Identification of taeniid eggs in the faeces from carnivores based on multiplex PCR using targets in mitochondrial DNA

• Published in: Parasitology Vol. 134; no. 6; pp. 911 - 920
• Main Authors: TRACHSEL, D., DEPLAZES, P., MATHIS, A.
• Format: Journal Article
• Language: English
• Published: Cambridge, UK Cambridge University Press 01.06.2007
• Subjects: Animals; Biological and medical sciences; Carnivora - parasitology; Carnivores; Cats; Cestoda - classification; Cestoda - genetics; cestode infections; Cestode Infections - parasitology; Cestode Infections - veterinary; DNA primers; DNA Primers - chemistry; DNA, Mitochondrial - genetics; Dogs; E. multilocularis; Echinococcus granulosus; Echinococcus multilocularis; Eggs; faecal samples; feces; Feces - parasitology; Flotation; Fundamental and applied biological sciences. Psychology; General aspects; General aspects and techniques. Study of several systematic groups.

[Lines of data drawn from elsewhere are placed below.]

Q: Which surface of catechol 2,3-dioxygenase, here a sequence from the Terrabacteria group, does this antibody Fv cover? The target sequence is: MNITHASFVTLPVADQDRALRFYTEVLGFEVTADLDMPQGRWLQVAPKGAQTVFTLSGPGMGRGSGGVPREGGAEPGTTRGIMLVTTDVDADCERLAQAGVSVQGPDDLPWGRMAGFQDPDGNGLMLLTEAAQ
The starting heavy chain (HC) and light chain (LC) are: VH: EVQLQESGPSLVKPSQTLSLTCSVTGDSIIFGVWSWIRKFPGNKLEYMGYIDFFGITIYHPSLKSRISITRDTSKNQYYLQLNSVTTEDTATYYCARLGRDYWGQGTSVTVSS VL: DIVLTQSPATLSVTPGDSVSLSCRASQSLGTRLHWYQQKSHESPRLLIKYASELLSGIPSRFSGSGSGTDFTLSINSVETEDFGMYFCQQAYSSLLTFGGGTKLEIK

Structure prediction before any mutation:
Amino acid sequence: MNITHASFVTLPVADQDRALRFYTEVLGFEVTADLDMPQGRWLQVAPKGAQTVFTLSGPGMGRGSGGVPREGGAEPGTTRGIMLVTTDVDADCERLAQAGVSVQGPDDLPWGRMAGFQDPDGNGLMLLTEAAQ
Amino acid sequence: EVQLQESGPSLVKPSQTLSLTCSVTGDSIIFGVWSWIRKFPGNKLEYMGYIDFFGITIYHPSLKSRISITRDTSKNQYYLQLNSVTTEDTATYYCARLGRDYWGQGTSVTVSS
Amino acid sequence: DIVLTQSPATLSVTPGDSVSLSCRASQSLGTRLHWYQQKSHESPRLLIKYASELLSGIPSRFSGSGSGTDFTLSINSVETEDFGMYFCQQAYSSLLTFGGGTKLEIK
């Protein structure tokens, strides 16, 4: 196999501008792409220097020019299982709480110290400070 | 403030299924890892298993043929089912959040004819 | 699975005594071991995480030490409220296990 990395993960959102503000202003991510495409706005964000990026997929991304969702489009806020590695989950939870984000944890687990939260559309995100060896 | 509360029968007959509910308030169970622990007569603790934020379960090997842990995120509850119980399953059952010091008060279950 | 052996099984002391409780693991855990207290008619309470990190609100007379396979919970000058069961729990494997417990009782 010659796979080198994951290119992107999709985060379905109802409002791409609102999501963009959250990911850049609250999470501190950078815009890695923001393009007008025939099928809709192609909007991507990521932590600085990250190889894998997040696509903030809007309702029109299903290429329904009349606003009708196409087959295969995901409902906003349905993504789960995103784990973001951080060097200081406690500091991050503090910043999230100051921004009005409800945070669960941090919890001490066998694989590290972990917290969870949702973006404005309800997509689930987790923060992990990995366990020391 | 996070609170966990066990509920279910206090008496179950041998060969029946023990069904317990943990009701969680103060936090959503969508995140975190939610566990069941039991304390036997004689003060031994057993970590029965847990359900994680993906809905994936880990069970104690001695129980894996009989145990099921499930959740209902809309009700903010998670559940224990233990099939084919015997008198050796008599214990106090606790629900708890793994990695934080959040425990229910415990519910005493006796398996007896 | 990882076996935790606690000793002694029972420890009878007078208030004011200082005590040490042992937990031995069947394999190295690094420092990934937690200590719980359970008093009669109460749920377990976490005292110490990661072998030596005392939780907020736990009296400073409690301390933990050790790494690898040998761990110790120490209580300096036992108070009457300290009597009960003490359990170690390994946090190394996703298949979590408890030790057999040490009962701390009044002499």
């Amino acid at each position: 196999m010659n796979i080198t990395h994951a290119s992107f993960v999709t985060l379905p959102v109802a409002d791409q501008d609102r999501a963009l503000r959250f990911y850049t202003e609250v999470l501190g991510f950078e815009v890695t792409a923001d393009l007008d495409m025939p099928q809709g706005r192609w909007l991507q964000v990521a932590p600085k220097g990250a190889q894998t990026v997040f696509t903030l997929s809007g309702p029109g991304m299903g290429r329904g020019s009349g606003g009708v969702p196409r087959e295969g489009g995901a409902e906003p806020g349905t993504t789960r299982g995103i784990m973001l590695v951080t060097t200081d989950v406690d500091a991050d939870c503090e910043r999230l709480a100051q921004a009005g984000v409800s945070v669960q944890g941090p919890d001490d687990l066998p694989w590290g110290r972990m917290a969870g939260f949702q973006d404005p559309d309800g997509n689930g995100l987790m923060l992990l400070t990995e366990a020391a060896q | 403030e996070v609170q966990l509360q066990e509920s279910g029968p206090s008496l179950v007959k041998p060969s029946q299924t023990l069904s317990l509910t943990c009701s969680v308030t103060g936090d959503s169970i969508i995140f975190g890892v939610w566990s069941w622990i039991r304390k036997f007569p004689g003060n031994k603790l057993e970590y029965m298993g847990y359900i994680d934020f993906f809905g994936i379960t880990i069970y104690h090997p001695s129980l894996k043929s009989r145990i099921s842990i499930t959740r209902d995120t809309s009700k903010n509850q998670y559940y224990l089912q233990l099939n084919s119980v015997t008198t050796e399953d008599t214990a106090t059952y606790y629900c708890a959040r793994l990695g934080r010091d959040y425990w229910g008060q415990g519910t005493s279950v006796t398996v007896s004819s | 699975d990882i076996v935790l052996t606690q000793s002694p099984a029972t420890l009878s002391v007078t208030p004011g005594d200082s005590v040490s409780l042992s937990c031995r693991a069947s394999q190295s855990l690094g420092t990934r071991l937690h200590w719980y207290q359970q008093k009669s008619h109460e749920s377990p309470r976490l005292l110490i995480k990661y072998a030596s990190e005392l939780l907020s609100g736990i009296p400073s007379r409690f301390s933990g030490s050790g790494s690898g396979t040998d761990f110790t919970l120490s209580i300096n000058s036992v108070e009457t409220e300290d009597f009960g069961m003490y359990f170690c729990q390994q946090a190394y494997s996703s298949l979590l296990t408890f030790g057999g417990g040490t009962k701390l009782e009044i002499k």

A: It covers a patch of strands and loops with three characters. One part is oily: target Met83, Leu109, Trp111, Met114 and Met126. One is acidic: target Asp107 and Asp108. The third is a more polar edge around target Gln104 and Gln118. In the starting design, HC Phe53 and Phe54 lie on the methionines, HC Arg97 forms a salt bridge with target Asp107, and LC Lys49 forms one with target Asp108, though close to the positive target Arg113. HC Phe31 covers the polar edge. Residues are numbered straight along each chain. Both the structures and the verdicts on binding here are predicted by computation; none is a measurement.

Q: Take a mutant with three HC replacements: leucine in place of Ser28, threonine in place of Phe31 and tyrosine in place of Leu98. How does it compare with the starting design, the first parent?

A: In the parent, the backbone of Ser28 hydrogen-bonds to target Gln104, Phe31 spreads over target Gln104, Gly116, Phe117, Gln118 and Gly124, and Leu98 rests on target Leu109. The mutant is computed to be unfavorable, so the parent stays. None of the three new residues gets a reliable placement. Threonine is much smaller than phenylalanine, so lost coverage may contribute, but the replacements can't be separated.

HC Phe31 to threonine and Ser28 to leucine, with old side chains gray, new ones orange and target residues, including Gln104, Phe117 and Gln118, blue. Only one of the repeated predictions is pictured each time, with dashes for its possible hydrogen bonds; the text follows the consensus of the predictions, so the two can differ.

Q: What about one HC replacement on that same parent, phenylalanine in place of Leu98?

Models; Genotypes; Invertebrates; Mitochondrial DNA; mitochondrial genes; multiplex polymerase chain reaction; multiplex polymerase chain reaction (PCR); nucleotide sequences; ova; Parasite Egg Count - veterinary; parasite identification; Polymerase Chain Reaction; Polymorphism, Restriction Fragment Length; quantitative PCR; Reproducibility of Results; restriction fragment length polymorphism; Sensitivity and Specificity; sequence analysis; Taenia; Taenia spp; tapeworms; quantitative PCR; faecal samples; genotypes; multiplex polymerase chain reaction (PCR); Taenia spp; Echinococcus granulosus; E. multilocularis; mitochondrial genes; Egg; Plathelmintha; Parasite; Genotype; Mitochondrial DNA; Cestoda; Polymerase chain reaction; Mitochondria; Taenia; Gene; Helmintha; Feces; Invertebrata
• ISSN: 0031-1820; 1469-8161
• DOI: 10.1017/S0031182007002235

A multiplex polymerase chain reaction (PCR) was evaluated for the identification of morphologically indistinguishable eggs of the taeniid tapeworms from carnivores using primers targeting mitochondrial genes. The primers for Echinococcus multilocularis (amplicon size 395 bp) were species-specific as assessed by in silico analysis and in the PCR using well-defined control samples. The design of primers that specifically amplify DNA from E. granulosus or Taenia spp. was not possible. The primers designed for E. granulosus also amplified DNA (117 bp) from E. vogeli, and those designed for Taenia spp. amplified products (267 bp) from species of Mesocestoides, Dipylidium and Diphyllobothrium. Nevertheless, as our diagnostic approach includes the concentration of taeniid eggs by sequential sieving and flotation, followed by their morphological detection, this non-specificity has limited practical importance. Sequence analysis of the corresponding amplicon can identify most of the described E. granulosus genotypes. Taenia spp. can be identified by direct sequencing of the 267 bp amplicon, or, for most species, by restriction fragment length polymorphism (RFLP) analysis. The multiplex PCR was readily able to detect 1 egg (estimated to contain 7000 targets, as determined by quantitative PCR). Having been validated using a panel of well-defined samples from carnivores with known infection status, this approach proved to be useful for the identification of taeniid eggs from both individual animals and for epidemiological studies.